-- YOUR TASK --
In the entries below, count every line containing "binding". Return the number and nothing else.

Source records

□ □ □

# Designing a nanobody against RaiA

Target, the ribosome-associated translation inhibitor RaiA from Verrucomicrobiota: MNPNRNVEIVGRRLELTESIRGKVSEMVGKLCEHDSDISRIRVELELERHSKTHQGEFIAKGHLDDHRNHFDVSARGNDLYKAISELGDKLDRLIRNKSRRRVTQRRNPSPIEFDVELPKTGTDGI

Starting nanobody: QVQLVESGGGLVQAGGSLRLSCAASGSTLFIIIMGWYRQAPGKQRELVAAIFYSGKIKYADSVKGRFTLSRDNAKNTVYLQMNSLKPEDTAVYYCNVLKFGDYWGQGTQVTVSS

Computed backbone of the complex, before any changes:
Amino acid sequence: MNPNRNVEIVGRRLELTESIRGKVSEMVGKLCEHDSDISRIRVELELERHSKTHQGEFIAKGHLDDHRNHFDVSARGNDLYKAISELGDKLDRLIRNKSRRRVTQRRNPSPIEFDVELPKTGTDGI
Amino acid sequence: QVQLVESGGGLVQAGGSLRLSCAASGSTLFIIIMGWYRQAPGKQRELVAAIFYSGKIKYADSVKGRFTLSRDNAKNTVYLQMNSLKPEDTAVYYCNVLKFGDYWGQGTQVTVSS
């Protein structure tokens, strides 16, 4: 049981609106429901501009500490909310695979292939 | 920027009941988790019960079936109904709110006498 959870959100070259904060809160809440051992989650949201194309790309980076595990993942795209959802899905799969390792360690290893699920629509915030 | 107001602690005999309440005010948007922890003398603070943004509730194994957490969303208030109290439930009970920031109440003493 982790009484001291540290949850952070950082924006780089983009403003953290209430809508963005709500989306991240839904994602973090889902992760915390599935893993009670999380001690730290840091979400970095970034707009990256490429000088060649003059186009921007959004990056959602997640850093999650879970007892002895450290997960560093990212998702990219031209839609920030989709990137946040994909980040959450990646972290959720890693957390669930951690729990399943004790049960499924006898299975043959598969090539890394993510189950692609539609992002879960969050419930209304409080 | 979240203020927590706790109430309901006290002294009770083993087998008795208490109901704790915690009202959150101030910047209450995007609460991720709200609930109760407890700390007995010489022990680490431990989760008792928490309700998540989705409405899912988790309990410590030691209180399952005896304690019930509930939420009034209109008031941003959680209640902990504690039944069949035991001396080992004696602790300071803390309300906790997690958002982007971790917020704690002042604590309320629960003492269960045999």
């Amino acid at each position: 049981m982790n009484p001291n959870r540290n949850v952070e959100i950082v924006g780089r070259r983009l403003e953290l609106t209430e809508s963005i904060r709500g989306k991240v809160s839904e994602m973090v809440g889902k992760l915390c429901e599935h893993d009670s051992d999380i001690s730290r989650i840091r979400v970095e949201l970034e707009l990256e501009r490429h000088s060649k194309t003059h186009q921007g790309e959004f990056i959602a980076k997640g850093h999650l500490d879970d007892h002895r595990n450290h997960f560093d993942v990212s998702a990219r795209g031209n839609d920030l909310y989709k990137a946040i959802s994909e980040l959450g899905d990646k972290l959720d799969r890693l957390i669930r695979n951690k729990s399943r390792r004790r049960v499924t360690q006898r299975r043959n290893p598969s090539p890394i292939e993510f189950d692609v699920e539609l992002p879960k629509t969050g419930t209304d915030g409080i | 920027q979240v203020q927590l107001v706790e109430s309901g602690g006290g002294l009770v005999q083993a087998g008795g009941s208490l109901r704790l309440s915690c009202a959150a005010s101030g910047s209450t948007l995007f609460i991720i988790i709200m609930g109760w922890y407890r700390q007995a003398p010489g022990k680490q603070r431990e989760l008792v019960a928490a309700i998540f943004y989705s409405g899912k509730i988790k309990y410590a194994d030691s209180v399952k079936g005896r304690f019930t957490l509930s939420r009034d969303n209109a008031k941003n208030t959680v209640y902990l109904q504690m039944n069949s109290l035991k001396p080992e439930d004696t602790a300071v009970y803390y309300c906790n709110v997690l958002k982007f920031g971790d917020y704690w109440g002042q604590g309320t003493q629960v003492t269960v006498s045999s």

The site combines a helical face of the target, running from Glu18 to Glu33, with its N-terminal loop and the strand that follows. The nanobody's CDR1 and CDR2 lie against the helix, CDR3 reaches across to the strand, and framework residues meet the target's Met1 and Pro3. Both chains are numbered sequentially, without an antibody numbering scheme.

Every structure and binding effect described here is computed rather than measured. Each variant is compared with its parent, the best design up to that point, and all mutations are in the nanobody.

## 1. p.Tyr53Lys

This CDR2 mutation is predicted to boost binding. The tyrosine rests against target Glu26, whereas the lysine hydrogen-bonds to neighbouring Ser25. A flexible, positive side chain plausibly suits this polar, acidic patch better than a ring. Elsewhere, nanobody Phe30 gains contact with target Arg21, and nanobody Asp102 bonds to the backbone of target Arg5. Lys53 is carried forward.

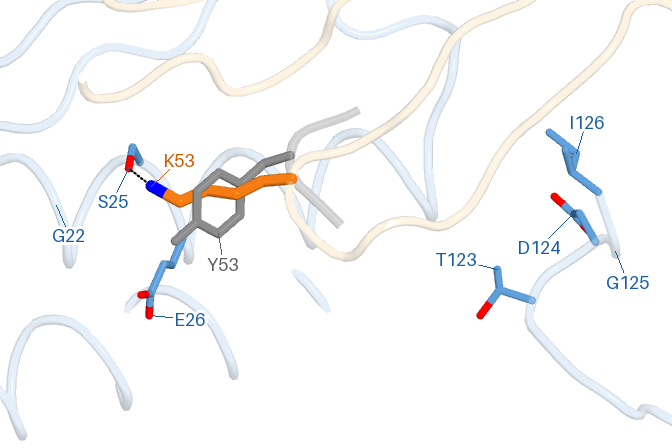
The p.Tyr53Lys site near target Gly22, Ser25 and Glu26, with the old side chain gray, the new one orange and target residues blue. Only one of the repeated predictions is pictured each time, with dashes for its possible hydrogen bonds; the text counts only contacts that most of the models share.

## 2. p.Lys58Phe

□ □ □

-- PROBLEM SOLUTION --
2